I know there are probably conferences out there that are mind-blowing. (Personally, I’d love to go to one of the many organised by the Disney Institute one day.)

However – and I’m going to call this for what I believe it is – there’s a hell of a lot of mediocrity out there too. A lot of utter crap.

And personally, I don’t want to be taken for a mug any more. You want my contact data? You can either pay me for it or give me something amazingly good in exchange. You want my money and my time? Here’s what I want back:

  • The latest industry insights (not just the same bloke from Twitter talking about jokes getting clicks – and certainly not someone trying to sell me their new platform because they stumped up the thousands required to bag a 40-minute slot)
  • Talks by thought leaders – published authors, CEOs, innovators and academics
  • Opportunities to network and meet people (and just to be clear, being in the same air hanger space as other people wearing entry passes on lanyards DOES NOT constitute a “networking opportunity” in my book. What I’d like to experience are opportunities to speak to people in sectors I’d like to work in – and I’d love the event managers to have the imagination to create interesting ways for that to happen)
  • Transparency – a real-time overview of which organisations are going to attend the event – as well as TripAdvisor-type opportunities to feed back (because, do you know, of all the conferences I’ve ever been to, not a single one has ever asked for my thoughts about what worked well, what didn’t and what I’d like to see there if I ever went again). I’d also like conferences to make it clear which speakers they’ve paid to come – and which they’ve taken payment from

According to the UK Conference and Meeting Survey 2015, the industry is worth just over £21bn. But, you know, the Emperor probably paid a lot of money for his new clothes too.
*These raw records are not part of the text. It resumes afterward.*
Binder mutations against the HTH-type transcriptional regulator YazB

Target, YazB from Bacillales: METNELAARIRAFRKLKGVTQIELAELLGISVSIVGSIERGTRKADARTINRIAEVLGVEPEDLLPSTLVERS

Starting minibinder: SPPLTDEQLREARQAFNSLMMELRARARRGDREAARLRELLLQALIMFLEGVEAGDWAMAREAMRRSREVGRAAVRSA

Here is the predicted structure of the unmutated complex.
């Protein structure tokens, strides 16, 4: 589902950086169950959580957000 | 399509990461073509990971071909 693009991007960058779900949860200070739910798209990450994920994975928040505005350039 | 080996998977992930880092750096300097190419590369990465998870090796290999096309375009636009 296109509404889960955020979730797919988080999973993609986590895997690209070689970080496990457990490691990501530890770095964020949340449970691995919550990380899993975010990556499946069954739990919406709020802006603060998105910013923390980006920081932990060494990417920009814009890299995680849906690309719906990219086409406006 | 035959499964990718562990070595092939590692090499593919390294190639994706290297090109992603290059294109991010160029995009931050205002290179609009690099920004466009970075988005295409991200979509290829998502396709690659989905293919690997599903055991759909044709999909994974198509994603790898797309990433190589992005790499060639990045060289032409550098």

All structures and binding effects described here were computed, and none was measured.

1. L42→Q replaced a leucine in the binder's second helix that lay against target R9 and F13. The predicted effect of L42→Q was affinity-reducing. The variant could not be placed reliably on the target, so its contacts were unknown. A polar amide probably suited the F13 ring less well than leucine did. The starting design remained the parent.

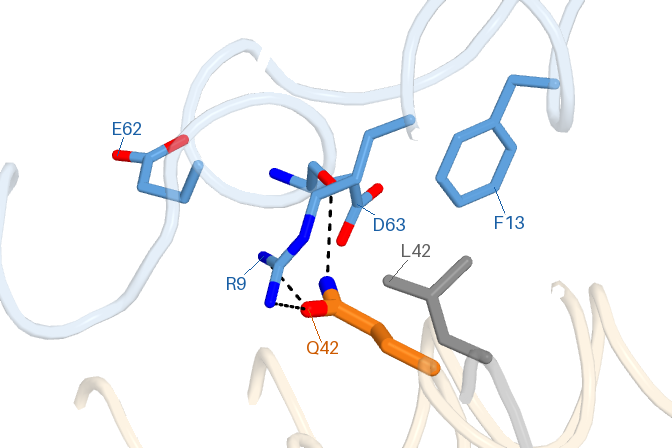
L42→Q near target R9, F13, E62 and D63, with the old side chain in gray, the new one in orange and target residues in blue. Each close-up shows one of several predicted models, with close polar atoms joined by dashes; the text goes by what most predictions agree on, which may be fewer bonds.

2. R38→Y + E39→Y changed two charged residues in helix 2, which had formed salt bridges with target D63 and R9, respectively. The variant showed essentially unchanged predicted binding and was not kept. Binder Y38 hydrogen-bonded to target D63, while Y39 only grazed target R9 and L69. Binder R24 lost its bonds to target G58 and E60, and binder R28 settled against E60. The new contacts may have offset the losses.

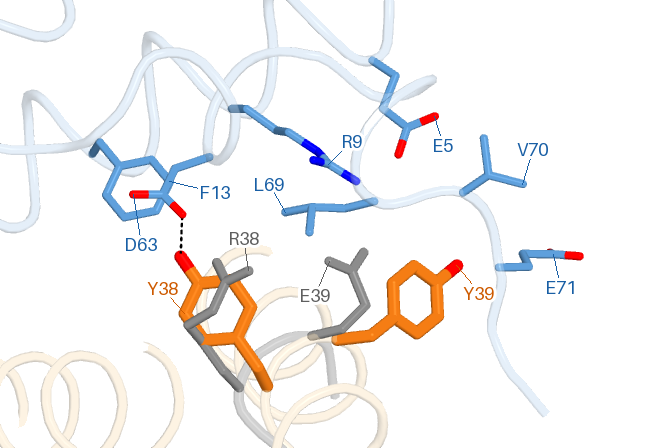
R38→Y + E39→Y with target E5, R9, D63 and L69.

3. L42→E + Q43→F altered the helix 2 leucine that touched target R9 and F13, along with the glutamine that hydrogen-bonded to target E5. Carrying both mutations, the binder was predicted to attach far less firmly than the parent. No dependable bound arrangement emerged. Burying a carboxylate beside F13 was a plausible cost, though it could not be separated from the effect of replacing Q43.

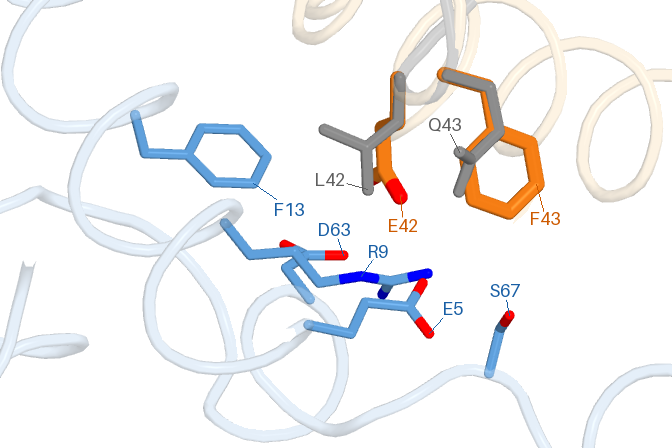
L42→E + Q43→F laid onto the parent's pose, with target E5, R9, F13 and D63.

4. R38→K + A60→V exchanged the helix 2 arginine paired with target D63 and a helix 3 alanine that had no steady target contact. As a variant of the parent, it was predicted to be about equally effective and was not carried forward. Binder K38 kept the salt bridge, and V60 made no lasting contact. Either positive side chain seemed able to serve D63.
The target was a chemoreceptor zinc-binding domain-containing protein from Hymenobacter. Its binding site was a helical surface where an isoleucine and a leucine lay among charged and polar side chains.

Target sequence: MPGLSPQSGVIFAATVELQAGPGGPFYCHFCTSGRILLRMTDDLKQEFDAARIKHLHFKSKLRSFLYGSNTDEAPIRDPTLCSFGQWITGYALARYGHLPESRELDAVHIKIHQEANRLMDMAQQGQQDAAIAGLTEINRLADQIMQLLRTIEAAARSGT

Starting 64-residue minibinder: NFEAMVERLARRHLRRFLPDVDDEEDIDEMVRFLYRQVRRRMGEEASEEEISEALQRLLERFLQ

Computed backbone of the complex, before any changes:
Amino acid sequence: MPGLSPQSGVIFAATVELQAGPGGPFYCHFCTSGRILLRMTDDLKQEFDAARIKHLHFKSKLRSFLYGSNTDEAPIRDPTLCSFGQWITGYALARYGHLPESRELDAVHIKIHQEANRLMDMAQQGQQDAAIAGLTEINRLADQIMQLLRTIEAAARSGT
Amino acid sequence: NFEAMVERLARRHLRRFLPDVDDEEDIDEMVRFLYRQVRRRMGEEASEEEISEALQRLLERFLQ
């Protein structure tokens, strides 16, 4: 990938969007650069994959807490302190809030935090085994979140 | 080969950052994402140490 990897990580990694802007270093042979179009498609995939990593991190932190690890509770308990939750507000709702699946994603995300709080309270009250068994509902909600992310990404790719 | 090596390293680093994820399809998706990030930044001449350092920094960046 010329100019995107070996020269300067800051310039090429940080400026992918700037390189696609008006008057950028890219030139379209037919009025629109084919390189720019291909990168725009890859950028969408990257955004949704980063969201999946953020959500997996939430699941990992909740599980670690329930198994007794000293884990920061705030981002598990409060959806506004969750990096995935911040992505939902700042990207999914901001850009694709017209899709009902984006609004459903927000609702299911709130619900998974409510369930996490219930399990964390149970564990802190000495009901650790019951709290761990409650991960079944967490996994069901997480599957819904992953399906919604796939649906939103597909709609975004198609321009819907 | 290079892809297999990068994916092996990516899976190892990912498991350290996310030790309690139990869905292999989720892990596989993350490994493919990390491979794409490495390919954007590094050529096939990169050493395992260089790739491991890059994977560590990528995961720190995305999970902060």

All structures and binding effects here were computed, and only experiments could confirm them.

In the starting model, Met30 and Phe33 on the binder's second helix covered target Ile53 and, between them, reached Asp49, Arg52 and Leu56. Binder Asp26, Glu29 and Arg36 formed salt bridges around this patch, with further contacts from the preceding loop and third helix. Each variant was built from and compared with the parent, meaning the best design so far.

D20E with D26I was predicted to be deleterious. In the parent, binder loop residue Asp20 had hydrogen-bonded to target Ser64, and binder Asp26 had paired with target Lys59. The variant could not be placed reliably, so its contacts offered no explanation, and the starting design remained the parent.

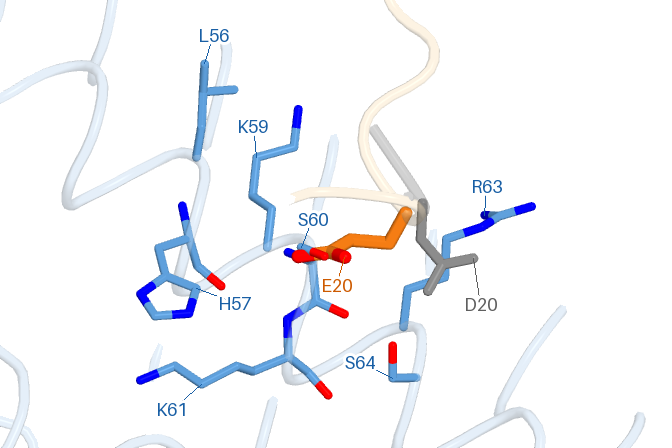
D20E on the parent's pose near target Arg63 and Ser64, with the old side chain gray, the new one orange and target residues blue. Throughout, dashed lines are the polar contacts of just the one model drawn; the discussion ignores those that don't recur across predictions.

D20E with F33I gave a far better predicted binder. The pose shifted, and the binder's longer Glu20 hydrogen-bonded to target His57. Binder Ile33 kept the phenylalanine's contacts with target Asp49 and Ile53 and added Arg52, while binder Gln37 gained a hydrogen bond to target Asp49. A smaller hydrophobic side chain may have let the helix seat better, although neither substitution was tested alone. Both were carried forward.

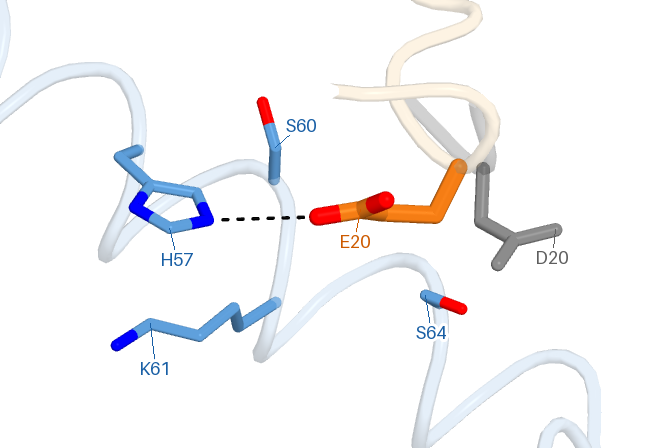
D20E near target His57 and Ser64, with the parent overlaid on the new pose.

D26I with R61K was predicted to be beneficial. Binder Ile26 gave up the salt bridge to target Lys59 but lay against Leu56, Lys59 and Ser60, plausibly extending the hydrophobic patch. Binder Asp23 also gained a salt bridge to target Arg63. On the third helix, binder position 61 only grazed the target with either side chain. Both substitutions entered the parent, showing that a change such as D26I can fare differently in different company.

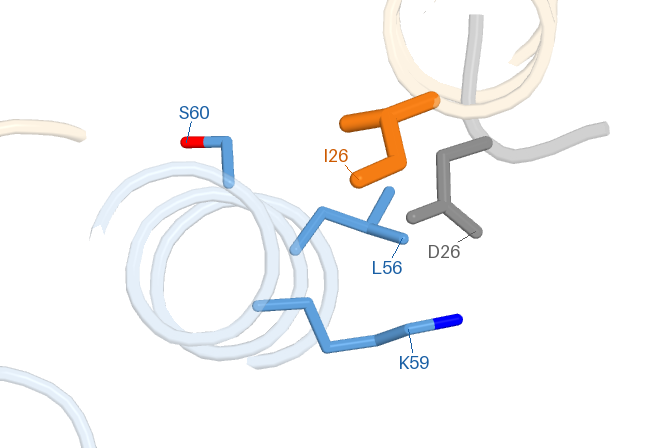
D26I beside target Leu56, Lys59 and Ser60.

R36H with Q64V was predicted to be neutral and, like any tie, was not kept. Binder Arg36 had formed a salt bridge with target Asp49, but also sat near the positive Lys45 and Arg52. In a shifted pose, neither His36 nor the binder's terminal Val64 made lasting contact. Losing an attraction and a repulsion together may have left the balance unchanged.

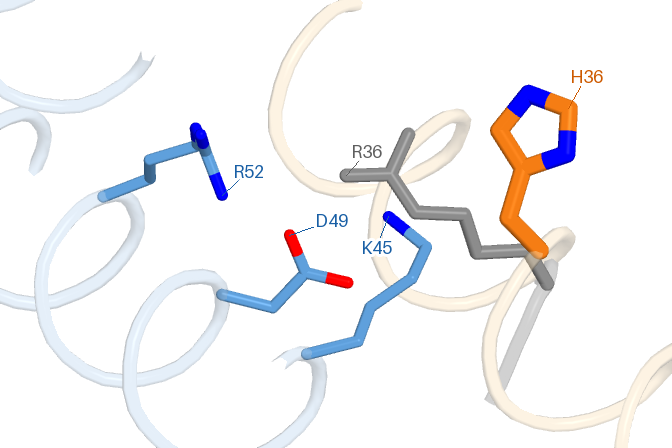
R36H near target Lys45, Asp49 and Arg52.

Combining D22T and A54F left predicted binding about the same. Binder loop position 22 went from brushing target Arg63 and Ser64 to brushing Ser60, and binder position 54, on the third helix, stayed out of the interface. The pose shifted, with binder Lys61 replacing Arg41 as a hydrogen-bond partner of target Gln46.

Like I said, there are probably conferences out there that are worth dropping £1500 plus per day to attend. I just haven’t been to one yet.

On the other hand, if I want a rag-tag, hit-and-miss source of the latest industry information, talks from thought leaders and sledgehammer “opportunities to network” – I’ve got my inbox, Google, YouTube and LinkedIn.

And between sitting at my desk for a couple of hours with a headset on and stumping up for a train to London/hotel/entry fee – I know which option is currently giving me the best ROI.

2 Responses to “Conferences: Worth the money – or Emperor’s new clothes?”

  1. Steven

    I finally made it to Contagious’ Now Next Why in April this year. The best day long conference I’ve been to.
    The talks given by the journalists were very well structured and that made the biggest difference – people who know how to structure and present content.
    They also stuck to time meticulously and used 5 minute mini presentations to keep things moving between longer talks.
    It’s the only one I’ll be going to next year.

    On the other had, Marketing Week live, of which I was a super premium special talk guest was the worst 2 days of this year.
    Within 30 minutes I was considering getting back on a plane home.
    The only good thing, and reason I attended was the Mark Ritson talk, but even that was a greatest hits set.

  2. Liz

    Ah lovely – we’ll put the Contagious event in our calendar.

    The big speakers very rarely bring anything new to these events, however entertaining they are. It’s a shame – and I think it’s high time the whole industry stopped wallowing around in the rubbish, gobbling up the dollars, and did something more imaginative.